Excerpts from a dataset
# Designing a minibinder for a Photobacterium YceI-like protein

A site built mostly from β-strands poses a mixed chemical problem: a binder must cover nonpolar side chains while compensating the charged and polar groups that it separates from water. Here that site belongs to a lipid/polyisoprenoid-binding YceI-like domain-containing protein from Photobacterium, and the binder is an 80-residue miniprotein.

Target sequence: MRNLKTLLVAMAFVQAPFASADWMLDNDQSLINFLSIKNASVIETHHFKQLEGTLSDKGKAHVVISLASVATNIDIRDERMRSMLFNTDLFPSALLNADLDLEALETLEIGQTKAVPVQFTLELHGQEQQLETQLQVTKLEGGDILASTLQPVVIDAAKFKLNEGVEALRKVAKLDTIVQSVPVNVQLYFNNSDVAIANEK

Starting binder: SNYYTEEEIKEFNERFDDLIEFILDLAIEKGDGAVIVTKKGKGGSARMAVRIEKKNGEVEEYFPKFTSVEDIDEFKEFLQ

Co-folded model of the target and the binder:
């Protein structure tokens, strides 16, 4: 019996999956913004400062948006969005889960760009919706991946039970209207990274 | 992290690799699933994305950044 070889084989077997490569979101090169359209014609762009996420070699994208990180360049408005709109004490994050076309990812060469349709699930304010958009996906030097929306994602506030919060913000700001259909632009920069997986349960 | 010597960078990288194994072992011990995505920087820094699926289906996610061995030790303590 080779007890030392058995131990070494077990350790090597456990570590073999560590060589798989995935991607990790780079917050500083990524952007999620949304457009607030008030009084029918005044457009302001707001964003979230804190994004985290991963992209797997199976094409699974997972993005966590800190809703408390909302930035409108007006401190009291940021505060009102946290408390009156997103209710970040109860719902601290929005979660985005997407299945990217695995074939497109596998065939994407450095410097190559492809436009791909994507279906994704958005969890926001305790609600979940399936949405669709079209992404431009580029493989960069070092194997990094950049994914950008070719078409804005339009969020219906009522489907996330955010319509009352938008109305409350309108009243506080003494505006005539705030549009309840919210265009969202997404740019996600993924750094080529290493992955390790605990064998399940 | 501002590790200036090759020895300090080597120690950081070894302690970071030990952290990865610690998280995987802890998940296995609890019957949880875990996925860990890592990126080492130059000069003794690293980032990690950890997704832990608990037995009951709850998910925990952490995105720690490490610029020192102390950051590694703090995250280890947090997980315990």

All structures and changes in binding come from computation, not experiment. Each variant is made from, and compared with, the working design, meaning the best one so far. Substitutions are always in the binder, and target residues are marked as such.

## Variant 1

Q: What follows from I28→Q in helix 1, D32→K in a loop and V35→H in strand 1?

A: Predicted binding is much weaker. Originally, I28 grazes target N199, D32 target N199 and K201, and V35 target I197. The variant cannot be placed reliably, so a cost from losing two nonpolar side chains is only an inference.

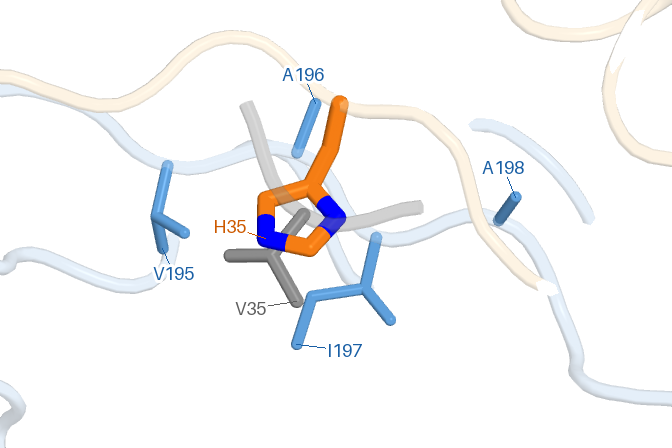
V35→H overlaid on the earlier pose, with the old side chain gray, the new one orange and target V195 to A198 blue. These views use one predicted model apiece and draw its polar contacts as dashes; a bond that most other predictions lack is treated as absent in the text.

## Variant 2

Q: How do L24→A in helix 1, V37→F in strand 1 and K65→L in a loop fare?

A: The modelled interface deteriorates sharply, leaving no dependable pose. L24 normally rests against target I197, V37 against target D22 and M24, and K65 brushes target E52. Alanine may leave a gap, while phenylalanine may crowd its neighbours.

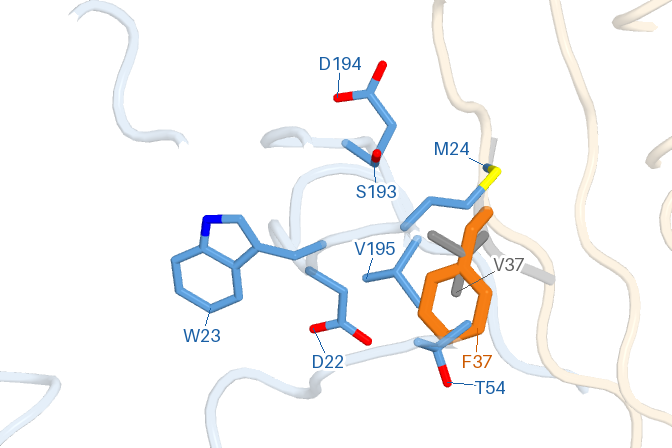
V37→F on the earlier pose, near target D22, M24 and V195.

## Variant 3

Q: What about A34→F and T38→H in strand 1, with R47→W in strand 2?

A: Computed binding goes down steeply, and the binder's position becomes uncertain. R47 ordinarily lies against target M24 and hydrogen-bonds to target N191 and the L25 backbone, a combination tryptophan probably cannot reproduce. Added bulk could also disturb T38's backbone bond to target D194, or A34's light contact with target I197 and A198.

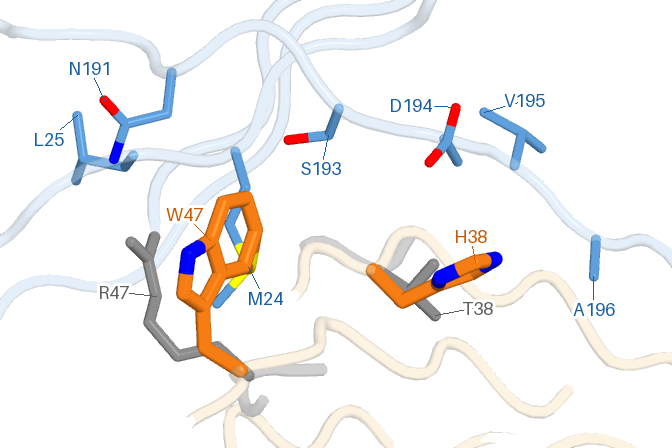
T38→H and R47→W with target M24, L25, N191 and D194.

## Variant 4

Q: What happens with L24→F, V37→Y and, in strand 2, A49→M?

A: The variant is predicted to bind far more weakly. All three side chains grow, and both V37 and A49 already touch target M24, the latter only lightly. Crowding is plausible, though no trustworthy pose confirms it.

Requirement>
Without the images, write out all of the records exactly.

Written reply>
# Designing a minibinder for a Photobacterium YceI-like protein

A site built mostly from β-strands poses a mixed chemical problem: a binder must cover nonpolar side chains while compensating the charged and polar groups that it separates from water. Here that site belongs to a lipid/polyisoprenoid-binding YceI-like domain-containing protein from Photobacterium, and the binder is an 80-residue miniprotein.

Target sequence: MRNLKTLLVAMAFVQAPFASADWMLDNDQSLINFLSIKNASVIETHHFKQLEGTLSDKGKAHVVISLASVATNIDIRDERMRSMLFNTDLFPSALLNADLDLEALETLEIGQTKAVPVQFTLELHGQEQQLETQLQVTKLEGGDILASTLQPVVIDAAKFKLNEGVEALRKVAKLDTIVQSVPVNVQLYFNNSDVAIANEK

Starting binder: SNYYTEEEIKEFNERFDDLIEFILDLAIEKGDGAVIVTKKGKGGSARMAVRIEKKNGEVEEYFPKFTSVEDIDEFKEFLQ

Co-folded model of the target and the binder:
């Protein structure tokens, strides 16, 4: 019996999956913004400062948006969005889960760009919706991946039970209207990274 | 992290690799699933994305950044 070889084989077997490569979101090169359209014609762009996420070699994208990180360049408005709109004490994050076309990812060469349709699930304010958009996906030097929306994602506030919060913000700001259909632009920069997986349960 | 010597960078990288194994072992011990995505920087820094699926289906996610061995030790303590 080779007890030392058995131990070494077990350790090597456990570590073999560590060589798989995935991607990790780079917050500083990524952007999620949304457009607030008030009084029918005044457009302001707001964003979230804190994004985290991963992209797997199976094409699974997972993005966590800190809703408390909302930035409108007006401190009291940021505060009102946290408390009156997103209710970040109860719902601290929005979660985005997407299945990217695995074939497109596998065939994407450095410097190559492809436009791909994507279906994704958005969890926001305790609600979940399936949405669709079209992404431009580029493989960069070092194997990094950049994914950008070719078409804005339009969020219906009522489907996330955010319509009352938008109305409350309108009243506080003494505006005539705030549009309840919210265009969202997404740019996600993924750094080529290493992955390790605990064998399940 | 501002590790200036090759020895300090080597120690950081070894302690970071030990952290990865610690998280995987802890998940296995609890019957949880875990996925860990890592990126080492130059000069003794690293980032990690950890997704832990608990037995009951709850998910925990952490995105720690490490610029020192102390950051590694703090995250280890947090997980315990």

All structures and changes in binding come from computation, not experiment. Each variant is made from, and compared with, the working design, meaning the best one so far. Substitutions are always in the binder, and target residues are marked as such.

## Variant 1

Q: What follows from I28→Q in helix 1, D32→K in a loop and V35→H in strand 1?

A: Predicted binding is much weaker. Originally, I28 grazes target N199, D32 target N199 and K201, and V35 target I197. The variant cannot be placed reliably, so a cost from losing two nonpolar side chains is only an inference.

V35→H overlaid on the earlier pose, with the old side chain gray, the new one orange and target V195 to A198 blue. These views use one predicted model apiece and draw its polar contacts as dashes; a bond that most other predictions lack is treated as absent in the text.

## Variant 2

Q: How do L24→A in helix 1, V37→F in strand 1 and K65→L in a loop fare?

A: The modelled interface deteriorates sharply, leaving no dependable pose. L24 normally rests against target I197, V37 against target D22 and M24, and K65 brushes target E52. Alanine may leave a gap, while phenylalanine may crowd its neighbours.

V37→F on the earlier pose, near target D22, M24 and V195.

## Variant 3

Q: What about A34→F and T38→H in strand 1, with R47→W in strand 2?

A: Computed binding goes down steeply, and the binder's position becomes uncertain. R47 ordinarily lies against target M24 and hydrogen-bonds to target N191 and the L25 backbone, a combination tryptophan probably cannot reproduce. Added bulk could also disturb T38's backbone bond to target D194, or A34's light contact with target I197 and A198.

T38→H and R47→W with target M24, L25, N191 and D194.

## Variant 4

Q: What happens with L24→F, V37→Y and, in strand 2, A49→M?

A: The variant is predicted to bind far more weakly. All three side chains grow, and both V37 and A49 already touch target M24, the latter only lightly. Crowding is plausible, though no trustworthy pose confirms it.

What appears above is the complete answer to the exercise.